**What is expected:** Up to and including the line that contains "1. Leu17Phe changes", return every line from the start of the data, unchanged.

[Stored data]
■ ■ ■ ■ ■ ■ ■
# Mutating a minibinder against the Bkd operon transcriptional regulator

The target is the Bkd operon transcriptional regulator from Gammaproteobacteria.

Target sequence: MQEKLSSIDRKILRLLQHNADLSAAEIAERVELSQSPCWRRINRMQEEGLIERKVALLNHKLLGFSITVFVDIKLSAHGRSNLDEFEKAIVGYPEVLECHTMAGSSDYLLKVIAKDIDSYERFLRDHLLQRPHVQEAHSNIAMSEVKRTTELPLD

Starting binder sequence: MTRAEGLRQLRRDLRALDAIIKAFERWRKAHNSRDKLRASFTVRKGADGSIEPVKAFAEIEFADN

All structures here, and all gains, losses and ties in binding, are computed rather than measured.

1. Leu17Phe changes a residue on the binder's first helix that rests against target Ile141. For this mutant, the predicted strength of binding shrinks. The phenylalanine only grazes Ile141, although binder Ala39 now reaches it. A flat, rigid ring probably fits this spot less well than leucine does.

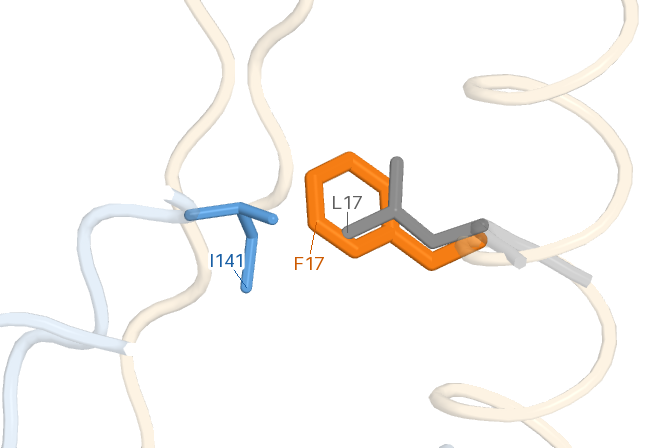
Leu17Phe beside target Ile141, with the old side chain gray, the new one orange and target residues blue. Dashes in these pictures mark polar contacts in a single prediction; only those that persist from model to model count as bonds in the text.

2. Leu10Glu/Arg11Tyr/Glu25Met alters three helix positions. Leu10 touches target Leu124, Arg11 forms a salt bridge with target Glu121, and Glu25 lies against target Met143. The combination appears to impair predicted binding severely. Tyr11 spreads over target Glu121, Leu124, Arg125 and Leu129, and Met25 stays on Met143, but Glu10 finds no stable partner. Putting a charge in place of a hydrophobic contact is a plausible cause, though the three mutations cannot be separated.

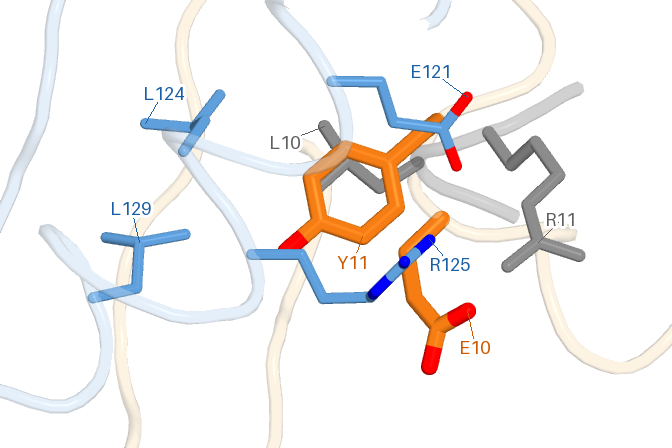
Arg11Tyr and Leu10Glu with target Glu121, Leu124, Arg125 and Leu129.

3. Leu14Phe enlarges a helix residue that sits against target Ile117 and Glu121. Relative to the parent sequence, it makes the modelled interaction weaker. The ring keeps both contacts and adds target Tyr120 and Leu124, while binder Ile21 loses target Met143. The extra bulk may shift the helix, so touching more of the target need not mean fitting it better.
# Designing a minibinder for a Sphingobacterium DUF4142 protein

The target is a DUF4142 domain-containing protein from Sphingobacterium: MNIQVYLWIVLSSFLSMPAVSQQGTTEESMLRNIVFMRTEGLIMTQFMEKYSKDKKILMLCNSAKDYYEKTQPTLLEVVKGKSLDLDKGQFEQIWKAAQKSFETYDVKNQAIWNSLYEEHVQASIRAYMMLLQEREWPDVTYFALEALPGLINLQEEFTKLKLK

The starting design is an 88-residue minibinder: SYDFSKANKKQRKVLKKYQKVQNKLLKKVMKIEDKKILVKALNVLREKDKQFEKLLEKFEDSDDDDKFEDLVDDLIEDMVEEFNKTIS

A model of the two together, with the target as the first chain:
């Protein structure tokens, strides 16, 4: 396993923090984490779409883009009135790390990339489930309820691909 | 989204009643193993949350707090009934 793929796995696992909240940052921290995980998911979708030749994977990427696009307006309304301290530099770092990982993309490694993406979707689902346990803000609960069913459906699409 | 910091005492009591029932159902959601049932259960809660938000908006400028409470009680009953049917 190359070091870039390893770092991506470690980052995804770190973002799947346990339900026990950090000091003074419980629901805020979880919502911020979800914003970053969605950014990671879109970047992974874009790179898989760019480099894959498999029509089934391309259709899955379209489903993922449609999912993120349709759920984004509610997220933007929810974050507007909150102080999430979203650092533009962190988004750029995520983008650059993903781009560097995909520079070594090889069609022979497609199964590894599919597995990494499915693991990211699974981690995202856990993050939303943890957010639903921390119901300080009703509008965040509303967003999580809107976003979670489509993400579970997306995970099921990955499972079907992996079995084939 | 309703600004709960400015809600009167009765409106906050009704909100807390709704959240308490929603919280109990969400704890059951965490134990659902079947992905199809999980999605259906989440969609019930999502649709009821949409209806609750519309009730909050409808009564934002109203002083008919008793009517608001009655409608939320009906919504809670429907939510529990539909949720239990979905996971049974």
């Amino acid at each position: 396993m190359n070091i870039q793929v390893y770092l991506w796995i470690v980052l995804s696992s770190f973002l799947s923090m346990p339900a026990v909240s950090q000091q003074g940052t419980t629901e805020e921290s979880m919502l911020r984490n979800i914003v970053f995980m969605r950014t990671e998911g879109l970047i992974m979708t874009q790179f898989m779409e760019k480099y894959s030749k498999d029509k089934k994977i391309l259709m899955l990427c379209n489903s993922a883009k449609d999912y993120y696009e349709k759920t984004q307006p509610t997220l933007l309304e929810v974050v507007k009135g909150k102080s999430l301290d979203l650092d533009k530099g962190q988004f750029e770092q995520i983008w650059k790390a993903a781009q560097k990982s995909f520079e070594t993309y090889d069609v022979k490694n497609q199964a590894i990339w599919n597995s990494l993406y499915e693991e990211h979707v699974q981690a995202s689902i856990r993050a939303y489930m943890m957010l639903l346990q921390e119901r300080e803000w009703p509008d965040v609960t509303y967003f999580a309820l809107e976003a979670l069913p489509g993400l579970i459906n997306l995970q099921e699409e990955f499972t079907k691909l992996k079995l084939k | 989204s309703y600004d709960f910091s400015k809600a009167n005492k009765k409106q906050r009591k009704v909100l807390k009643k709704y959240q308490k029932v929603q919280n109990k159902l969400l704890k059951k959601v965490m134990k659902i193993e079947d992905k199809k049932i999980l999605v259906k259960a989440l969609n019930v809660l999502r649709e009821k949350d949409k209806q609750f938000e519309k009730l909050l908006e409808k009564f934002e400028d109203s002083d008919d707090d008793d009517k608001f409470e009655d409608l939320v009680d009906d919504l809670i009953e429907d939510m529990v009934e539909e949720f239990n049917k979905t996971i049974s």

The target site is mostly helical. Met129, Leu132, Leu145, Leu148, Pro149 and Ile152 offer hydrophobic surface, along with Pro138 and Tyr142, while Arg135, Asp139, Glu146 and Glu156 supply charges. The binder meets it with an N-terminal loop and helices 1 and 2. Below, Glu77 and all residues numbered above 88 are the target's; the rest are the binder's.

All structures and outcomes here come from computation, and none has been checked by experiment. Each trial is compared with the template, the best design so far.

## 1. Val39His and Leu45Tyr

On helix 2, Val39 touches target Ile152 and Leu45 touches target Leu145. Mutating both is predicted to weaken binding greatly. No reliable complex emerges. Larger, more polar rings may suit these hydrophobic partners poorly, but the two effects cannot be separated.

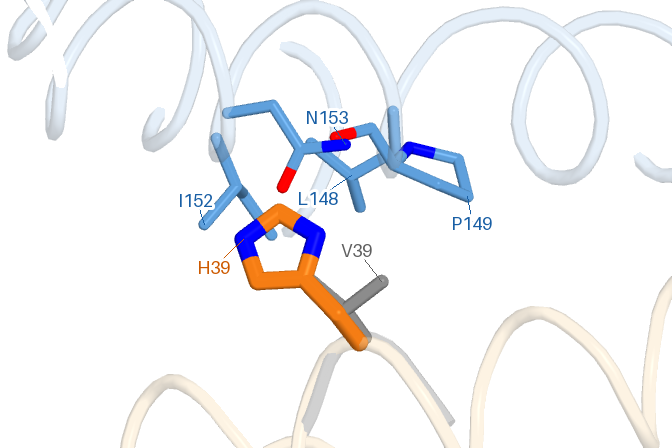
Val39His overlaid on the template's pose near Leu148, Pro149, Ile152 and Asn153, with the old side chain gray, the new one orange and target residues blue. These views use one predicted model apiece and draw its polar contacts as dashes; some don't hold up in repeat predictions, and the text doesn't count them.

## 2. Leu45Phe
■ ■ ■ ■ ■ ■ ■
**Output of the exercise:**
# Mutating a minibinder against the Bkd operon transcriptional regulator

The target is the Bkd operon transcriptional regulator from Gammaproteobacteria.

Target sequence: MQEKLSSIDRKILRLLQHNADLSAAEIAERVELSQSPCWRRINRMQEEGLIERKVALLNHKLLGFSITVFVDIKLSAHGRSNLDEFEKAIVGYPEVLECHTMAGSSDYLLKVIAKDIDSYERFLRDHLLQRPHVQEAHSNIAMSEVKRTTELPLD

Starting binder sequence: MTRAEGLRQLRRDLRALDAIIKAFERWRKAHNSRDKLRASFTVRKGADGSIEPVKAFAEIEFADN

All structures here, and all gains, losses and ties in binding, are computed rather than measured.

1. Leu17Phe changes a residue on the binder's first helix that rests against target Ile141. For this mutant, the predicted strength of binding shrinks. The phenylalanine only grazes Ile141, although binder Ala39 now reaches it. A flat, rigid ring probably fits this spot less well than leucine does.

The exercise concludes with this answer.